The White House proposal has the federal government covering $200 billion of the $1.5 trillion price tag. The rest is slated to come from state governments and private investment. It would be just as misguided, if not more so, for state officials to raise state gas tax rates as it would for Congress to raise the federal gas tax. So where will money for infrastructure - both expanding capacity and upgrading existing assets - come from? Leveraging private capital will be not only key to any sound infrastructure plan, but necessary.

“Getting to $1.5 trillion without a significant asset-recycling effort will be a challenge, unless states decide to implement other revenue measures such as big tax or fee increases,” said Geoff Segal, senior vice president at Macquarie Capital, the investment-banking arm of Australia’s Macquarie Group Ltd.

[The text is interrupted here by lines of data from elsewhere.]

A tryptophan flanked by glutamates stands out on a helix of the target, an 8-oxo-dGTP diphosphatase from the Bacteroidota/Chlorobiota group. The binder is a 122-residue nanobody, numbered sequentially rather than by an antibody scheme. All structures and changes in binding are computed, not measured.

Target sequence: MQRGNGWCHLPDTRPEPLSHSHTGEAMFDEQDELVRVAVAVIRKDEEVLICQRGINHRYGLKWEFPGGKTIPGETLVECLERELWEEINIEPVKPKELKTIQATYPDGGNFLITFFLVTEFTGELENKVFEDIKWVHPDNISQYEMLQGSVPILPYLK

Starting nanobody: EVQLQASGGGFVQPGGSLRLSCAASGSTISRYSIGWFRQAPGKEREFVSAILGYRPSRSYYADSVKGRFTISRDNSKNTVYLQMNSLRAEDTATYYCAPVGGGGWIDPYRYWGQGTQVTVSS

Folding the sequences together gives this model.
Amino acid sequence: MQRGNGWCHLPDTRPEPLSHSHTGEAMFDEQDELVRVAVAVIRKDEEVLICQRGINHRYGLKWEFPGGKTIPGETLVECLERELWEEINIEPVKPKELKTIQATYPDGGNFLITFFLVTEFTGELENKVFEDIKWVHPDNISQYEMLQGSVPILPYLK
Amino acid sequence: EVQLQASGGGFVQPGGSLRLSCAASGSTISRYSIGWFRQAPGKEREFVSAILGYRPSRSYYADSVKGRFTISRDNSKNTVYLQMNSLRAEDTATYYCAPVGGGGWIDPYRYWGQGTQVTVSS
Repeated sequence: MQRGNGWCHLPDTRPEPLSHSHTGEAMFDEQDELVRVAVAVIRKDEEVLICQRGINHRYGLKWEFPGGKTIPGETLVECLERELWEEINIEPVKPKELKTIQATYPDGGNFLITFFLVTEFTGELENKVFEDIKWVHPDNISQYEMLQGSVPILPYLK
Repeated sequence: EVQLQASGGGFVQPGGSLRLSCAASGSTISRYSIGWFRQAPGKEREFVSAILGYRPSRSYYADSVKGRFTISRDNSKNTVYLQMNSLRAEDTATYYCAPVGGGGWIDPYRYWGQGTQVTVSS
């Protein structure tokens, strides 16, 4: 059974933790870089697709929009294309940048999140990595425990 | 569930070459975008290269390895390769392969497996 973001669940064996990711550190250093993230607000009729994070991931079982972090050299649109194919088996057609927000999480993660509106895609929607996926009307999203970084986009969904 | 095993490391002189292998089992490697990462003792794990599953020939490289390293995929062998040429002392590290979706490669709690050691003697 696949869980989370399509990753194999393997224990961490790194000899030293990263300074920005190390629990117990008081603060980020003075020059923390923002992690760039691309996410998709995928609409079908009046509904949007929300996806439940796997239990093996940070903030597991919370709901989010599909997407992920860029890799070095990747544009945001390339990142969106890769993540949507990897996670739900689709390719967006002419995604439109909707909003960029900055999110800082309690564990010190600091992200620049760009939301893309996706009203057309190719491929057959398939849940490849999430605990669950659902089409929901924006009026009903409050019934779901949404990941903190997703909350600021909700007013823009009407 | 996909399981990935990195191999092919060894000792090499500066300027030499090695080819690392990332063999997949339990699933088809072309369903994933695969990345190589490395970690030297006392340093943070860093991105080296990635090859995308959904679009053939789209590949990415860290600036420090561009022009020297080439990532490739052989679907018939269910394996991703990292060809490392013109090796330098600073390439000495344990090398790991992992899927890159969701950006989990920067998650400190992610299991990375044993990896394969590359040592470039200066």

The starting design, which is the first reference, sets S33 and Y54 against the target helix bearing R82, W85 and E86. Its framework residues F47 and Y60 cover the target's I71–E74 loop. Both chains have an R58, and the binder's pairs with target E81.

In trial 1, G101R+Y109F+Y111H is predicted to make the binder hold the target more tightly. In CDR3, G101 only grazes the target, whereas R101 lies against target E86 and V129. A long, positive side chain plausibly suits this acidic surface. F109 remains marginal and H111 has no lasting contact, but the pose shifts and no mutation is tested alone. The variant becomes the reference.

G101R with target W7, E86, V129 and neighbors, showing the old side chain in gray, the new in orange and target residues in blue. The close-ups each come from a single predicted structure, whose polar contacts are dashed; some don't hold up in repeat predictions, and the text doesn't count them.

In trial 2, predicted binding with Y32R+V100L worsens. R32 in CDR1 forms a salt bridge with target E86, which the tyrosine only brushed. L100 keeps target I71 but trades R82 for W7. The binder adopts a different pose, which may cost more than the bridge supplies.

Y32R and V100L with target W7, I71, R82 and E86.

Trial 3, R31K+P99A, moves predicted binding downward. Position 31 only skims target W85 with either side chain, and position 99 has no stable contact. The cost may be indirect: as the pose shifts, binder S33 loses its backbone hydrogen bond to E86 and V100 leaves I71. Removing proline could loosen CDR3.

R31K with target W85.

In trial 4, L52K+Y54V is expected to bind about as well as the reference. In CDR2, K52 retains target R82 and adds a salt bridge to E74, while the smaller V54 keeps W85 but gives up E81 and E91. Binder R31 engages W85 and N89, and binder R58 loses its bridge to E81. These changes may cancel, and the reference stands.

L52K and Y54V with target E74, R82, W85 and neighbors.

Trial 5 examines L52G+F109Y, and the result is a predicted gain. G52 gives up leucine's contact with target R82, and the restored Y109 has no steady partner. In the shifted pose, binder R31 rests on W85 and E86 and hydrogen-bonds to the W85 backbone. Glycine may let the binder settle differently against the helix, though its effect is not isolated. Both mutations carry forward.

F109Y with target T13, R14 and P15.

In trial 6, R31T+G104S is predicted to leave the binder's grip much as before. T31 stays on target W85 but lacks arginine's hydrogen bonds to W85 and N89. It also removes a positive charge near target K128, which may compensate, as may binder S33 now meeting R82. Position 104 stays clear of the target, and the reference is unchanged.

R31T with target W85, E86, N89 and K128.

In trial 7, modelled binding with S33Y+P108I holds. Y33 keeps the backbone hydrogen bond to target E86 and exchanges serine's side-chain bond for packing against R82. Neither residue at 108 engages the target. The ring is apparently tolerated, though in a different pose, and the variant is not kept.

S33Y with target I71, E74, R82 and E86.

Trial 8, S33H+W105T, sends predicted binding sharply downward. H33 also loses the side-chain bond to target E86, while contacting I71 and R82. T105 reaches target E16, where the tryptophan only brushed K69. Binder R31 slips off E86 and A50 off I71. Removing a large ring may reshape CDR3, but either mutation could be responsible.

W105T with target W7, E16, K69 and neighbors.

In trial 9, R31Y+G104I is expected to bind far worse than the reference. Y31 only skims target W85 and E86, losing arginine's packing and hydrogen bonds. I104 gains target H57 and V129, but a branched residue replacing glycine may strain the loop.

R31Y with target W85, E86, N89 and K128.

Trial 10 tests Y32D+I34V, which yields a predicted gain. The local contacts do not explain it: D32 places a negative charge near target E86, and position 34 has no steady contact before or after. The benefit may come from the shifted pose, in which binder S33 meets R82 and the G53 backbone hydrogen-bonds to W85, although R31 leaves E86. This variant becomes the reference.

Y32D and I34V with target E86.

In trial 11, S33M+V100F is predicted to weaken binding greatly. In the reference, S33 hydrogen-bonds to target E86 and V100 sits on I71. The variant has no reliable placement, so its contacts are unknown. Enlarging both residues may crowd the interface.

Asset recycling, as Segal refers to it, is the term for selling government assets in order to free up revenue for new infrastructure spending. According to Macquarie estimates, state and local governments in the U.S. could generate $1.25 trillion by privatizing their infrastructure assets.

The push by Cooper, who was appointed to his position at the Alabama Department of Transportation by the disgraced previous governor, for a new bridge paid for entirely by taxpayers should be rejected and set aside. The fact that Cooper refers to his proposal as “free,” even though the price tag to taxpayers has risen to $87 million, nearly triple the original price tag, is telling. Cooper has failed to make the case that a new bridge will do anything to alleviate traffic problems along Alabama’s Gulf Coast. He’s admitted he didn’t care to do so before mounting an attack on a private bridge owner a mile from the proposed new bridge site.

Alabama certainly has some dire infrastructure needs that are threatened by Cooper’s waste of nearly $100 million on an unnecessary bridge to the beach. Sen. Richard Shelby, for example, has repeatedly talked about the need to widen a crucial shipping channel in Mobile, which he says will drive unprecedented economic growth by allowing Alabama to ship more freight in and out of the state’s most important port. Like Trump’s plan, the port dredging will rely on some federal dollars – up to 75 percent of the total cost. But 25 percent – about $125 million, close to the total cost of the bridge to the beach – must come from the state. It will be more difficult for Gov. Ivey to deliver on her end of the deal if she’s allowing her transportation department director to repurpose those funds for a third bridge that the private sector is already interested in funding.

Gov. Ivey is a popular red state governor who has a good relationship with President Trump. Her state’s transportation director, however, is currently working at cross purposes with the President’s infrastructure agenda by discouraging private investment, supporting tax hikes, and diverting scarce taxpayer dollars from what many see as more pressing priorities like the Mobile port expansion.

It’s hard to imagine Gov. Ivey agrees with this approach, but it’s easy to understand why Alabama taxpayers would want clarification of her position on the matter as the top elected official in charge of Alabama government’s executive branch.